Self-help writers, from Dale Carnegie to modern motivational speakers, borrowed from his framework. They quoted his aphorisms as timeless wisdom. Presidents and politicians have invoked his example and his words to inspire citizens during challenges. In popular culture, from textbooks to films, Franklin appears as the ideal American archetype: poor boy who pulls himself up, works hard, innovates, and succeeds. The quote travels through social media with regularity because it tells a story that Americans want to believe about themselves and their possibilities.

Yet for all its apparent simplicity, the quote carries complexity worth examining. What does energy mean in an age of burnout and exhaustion? Does persistence mean stubbornly continuing down a path that isn’t working, or does it mean intelligent persistence combined with the wisdom to adjust course? Franklin himself adjusted course many times—from printer to scientist to diplomat. Yet each transition involved continuous effort in service of larger goals. For everyday life, the wisdom here is not merely “work harder” but something more nuanced: sustained, focused effort over time produces results that seem impossible in the short term.

A person struggling with anxiety or depression might find hope in the idea that daily persistence compounds over time. Therapy, meditation, and small behavioral changes all build on each other. Someone building a business from nothing, as Franklin did, understands that the first years are often thankless. Energy and persistence are what carry you through. In relationships, the same principle applies: couples who endure difficult seasons through persistent commitment to understanding and growth often find that their effort transforms conflict into connection.

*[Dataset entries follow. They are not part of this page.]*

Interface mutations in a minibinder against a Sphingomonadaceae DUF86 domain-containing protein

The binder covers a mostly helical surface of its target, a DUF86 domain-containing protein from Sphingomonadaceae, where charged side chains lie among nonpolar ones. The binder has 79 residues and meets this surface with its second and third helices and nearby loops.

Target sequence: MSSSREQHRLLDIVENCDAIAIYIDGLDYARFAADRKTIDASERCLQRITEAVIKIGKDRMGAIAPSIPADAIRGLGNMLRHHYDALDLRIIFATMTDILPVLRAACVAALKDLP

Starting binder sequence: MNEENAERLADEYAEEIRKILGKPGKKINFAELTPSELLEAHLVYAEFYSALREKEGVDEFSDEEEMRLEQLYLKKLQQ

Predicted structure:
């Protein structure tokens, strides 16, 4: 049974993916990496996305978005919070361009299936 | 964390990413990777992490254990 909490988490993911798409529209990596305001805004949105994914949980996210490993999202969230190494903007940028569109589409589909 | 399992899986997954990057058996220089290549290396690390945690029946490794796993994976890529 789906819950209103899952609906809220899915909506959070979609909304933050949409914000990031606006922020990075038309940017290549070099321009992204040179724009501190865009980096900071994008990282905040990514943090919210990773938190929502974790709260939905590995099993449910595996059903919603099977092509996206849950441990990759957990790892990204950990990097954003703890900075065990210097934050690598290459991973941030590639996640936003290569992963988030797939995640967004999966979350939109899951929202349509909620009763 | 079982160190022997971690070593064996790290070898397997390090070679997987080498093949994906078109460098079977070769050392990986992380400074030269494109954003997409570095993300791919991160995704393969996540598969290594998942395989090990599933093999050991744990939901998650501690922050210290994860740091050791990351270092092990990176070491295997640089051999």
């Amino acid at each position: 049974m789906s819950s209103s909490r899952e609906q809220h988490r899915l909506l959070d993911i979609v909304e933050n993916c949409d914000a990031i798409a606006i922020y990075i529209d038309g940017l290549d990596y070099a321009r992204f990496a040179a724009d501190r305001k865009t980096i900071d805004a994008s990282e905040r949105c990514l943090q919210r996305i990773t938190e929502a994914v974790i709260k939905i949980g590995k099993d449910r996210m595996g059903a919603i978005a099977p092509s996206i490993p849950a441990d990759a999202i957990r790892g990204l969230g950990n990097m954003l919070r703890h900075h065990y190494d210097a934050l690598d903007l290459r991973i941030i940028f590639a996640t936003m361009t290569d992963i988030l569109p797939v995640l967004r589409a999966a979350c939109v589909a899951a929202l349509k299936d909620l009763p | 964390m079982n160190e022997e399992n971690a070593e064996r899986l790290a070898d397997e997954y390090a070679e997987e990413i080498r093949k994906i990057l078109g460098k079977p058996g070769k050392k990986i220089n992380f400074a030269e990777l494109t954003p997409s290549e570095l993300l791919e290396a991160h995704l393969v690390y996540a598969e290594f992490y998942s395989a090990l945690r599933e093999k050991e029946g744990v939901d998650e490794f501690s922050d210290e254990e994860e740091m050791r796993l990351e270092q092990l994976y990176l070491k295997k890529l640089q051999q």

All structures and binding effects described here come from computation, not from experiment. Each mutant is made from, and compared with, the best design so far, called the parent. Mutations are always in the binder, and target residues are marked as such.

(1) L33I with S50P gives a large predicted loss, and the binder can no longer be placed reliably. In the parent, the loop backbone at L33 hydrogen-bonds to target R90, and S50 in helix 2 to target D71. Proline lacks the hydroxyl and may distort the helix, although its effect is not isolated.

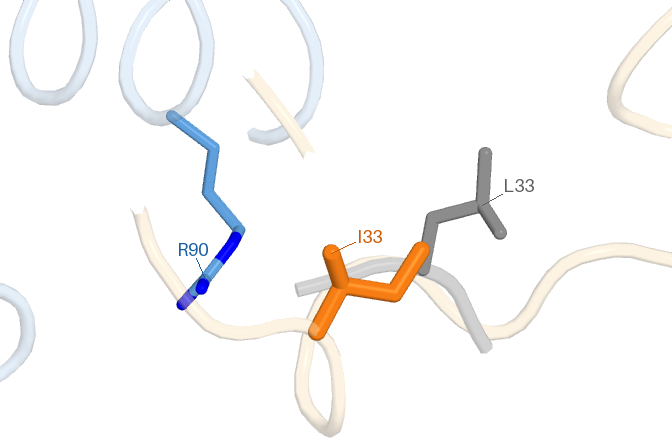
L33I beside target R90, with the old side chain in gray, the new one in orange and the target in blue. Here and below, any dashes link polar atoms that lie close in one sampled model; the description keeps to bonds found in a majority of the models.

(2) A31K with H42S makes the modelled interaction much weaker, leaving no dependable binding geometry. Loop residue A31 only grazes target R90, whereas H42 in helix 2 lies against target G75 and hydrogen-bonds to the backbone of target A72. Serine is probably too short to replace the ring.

The enduring power of this aphorism lies partly in its optimism and partly in its realism. It does not promise overnight success or easy shortcuts. It acknowledges that “things”—obstacles, problems, limitations—exist and are real. But it asserts that they are not immovable, not final, not beyond the reach of human agency. In our current moment, when we face challenges as daunting as any Franklin encountered, his words offer steady encouragement. Climate change, political division, economic uncertainty, and personal struggles with mental health and meaning press down on us.

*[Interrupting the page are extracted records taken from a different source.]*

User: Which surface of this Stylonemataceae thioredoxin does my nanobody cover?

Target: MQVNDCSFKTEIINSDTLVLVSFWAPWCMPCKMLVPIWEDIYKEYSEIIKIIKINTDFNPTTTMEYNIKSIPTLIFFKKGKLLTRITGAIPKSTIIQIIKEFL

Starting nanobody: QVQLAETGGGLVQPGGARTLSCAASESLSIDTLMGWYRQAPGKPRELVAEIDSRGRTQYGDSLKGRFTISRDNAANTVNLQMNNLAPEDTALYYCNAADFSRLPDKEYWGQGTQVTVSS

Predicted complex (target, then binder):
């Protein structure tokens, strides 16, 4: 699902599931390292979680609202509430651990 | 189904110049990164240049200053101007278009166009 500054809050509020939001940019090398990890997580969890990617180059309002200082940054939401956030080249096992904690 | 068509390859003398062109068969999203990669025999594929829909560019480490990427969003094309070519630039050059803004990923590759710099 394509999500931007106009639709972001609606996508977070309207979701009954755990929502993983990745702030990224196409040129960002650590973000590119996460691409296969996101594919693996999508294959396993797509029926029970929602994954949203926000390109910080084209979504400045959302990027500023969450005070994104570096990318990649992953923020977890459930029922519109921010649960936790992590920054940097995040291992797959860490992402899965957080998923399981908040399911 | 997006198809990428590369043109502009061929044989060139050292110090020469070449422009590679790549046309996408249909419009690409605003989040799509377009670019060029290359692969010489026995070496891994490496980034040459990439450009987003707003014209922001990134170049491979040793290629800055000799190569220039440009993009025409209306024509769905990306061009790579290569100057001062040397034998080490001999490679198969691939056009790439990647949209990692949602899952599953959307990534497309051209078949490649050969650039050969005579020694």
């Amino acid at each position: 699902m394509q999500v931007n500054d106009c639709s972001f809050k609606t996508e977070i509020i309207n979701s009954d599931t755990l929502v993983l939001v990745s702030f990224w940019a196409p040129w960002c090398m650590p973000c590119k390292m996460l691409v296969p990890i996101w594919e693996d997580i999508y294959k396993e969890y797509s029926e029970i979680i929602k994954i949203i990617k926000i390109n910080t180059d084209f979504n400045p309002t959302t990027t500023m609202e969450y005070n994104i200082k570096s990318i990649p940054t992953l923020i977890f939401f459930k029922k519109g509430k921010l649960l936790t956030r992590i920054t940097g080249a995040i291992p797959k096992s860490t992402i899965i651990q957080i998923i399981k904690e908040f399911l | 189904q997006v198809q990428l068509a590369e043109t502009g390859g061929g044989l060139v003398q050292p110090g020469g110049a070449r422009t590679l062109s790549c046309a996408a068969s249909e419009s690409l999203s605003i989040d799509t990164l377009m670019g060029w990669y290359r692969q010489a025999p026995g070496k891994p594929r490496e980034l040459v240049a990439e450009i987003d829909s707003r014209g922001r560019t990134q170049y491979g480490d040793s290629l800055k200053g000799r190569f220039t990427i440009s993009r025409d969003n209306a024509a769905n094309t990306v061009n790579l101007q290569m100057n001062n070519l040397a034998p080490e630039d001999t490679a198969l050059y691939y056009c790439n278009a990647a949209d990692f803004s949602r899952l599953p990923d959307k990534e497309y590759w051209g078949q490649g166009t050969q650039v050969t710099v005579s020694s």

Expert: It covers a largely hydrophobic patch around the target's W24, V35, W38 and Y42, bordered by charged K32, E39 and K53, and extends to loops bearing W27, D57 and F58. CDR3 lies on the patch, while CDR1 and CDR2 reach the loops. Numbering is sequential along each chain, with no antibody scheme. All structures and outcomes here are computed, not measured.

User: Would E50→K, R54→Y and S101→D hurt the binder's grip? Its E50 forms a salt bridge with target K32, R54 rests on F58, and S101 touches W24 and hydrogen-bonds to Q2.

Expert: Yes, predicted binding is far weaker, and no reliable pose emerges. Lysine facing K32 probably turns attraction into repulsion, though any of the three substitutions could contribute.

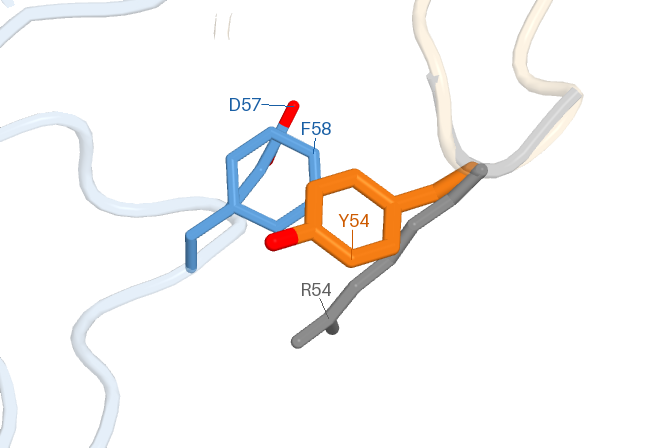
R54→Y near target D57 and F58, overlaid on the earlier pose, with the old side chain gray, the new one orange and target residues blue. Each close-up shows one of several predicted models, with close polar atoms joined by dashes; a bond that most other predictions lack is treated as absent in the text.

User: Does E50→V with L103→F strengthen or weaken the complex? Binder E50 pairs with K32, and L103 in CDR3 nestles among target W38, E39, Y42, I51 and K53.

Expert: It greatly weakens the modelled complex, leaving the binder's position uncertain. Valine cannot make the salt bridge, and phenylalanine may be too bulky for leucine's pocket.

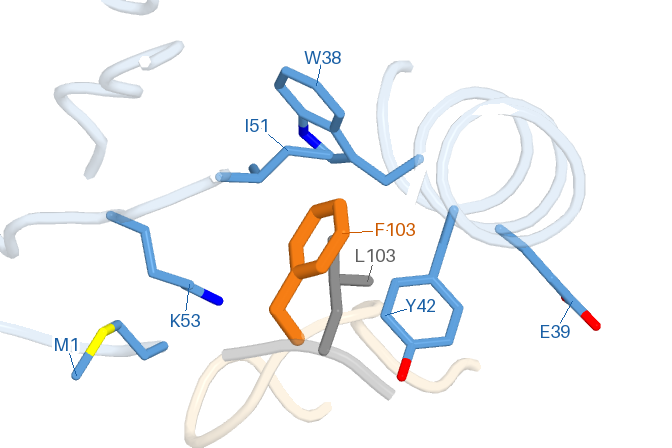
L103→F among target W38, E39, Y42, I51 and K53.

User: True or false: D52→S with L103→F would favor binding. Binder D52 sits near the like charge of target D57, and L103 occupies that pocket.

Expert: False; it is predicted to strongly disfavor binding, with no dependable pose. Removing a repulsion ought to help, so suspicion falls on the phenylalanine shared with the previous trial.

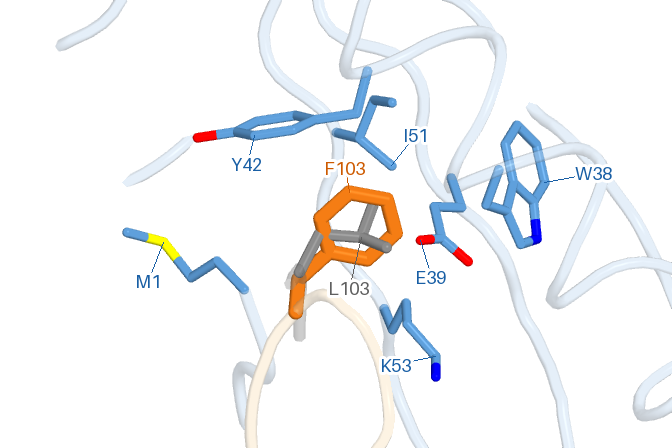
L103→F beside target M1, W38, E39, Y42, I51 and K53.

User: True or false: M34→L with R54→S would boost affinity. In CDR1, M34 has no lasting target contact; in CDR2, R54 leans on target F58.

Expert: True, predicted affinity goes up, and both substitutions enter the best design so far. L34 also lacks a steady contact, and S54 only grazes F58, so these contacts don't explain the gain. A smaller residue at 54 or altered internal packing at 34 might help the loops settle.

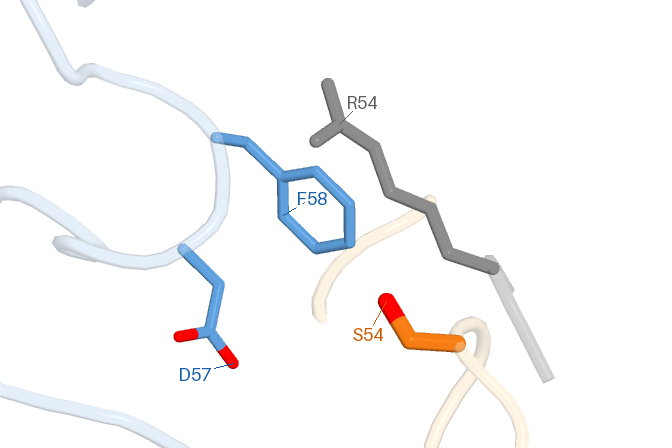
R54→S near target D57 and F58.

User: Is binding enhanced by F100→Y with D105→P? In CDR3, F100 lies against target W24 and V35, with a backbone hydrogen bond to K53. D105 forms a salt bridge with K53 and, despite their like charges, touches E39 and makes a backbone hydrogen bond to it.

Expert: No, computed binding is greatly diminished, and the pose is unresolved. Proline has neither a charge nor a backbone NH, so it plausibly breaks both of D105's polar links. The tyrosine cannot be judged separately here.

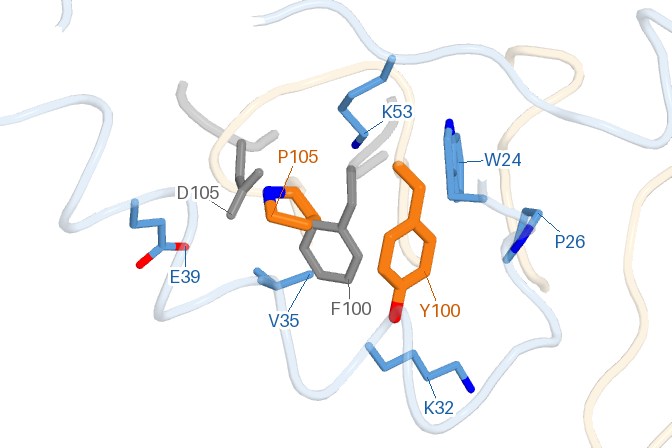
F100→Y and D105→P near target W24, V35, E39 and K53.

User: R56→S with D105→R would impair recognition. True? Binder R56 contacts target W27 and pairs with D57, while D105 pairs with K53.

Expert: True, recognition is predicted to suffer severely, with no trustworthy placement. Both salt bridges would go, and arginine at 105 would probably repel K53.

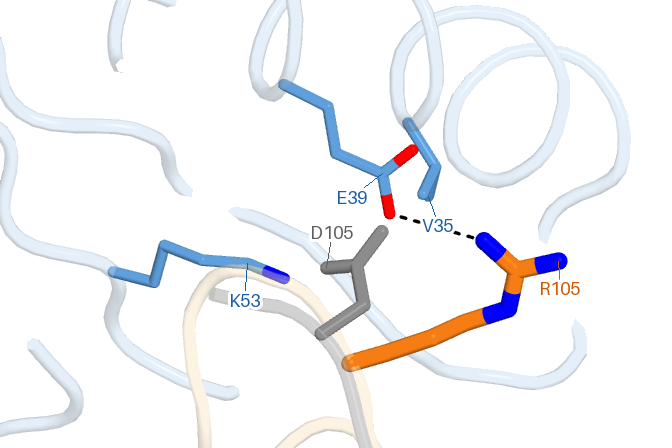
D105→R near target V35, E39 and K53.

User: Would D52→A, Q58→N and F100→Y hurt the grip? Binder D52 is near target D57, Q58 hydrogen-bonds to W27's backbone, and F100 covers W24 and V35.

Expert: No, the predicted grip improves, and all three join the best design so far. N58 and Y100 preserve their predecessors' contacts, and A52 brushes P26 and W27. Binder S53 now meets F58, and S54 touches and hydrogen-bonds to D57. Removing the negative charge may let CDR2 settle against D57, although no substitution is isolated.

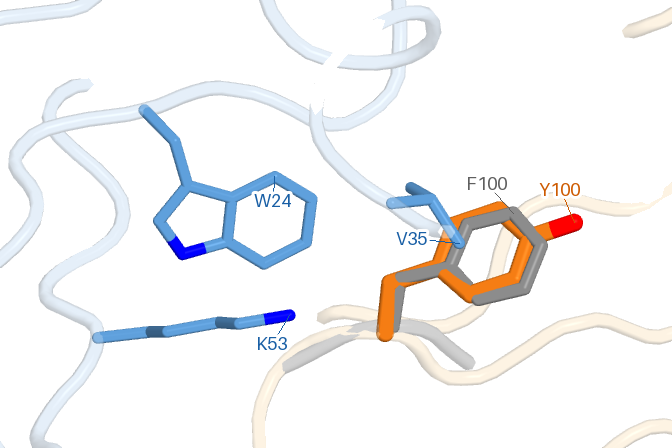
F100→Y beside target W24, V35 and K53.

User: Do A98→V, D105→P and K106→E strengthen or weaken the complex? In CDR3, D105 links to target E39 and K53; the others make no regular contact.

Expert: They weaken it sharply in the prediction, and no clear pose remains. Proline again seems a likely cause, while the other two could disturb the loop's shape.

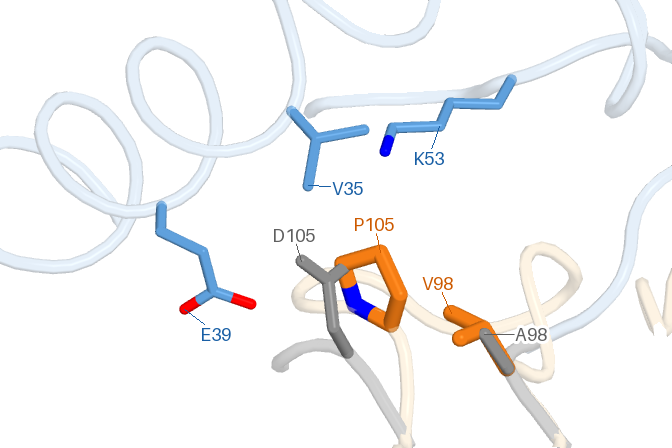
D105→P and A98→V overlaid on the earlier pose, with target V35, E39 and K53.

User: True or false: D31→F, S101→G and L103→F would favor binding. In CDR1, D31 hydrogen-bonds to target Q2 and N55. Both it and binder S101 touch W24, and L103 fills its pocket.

Yet energy and persistence conquer all things—they provide a kind of steady encouragement that acknowledges difficulty without offering false hope. Instead, they suggest that what we do, how consistently we show up, and whether we maintain effort in the direction of our values and goals actually matters. This is why a phrase from an 18th-century printer and scientist continues to appear on graduation diplomas and locker room posters. It circulates through social media. It seems to speak directly to something we need to hear: that our energy and our persistence are not insignificant, that they count, that they can genuinely change the world—starting with our own small corner of it.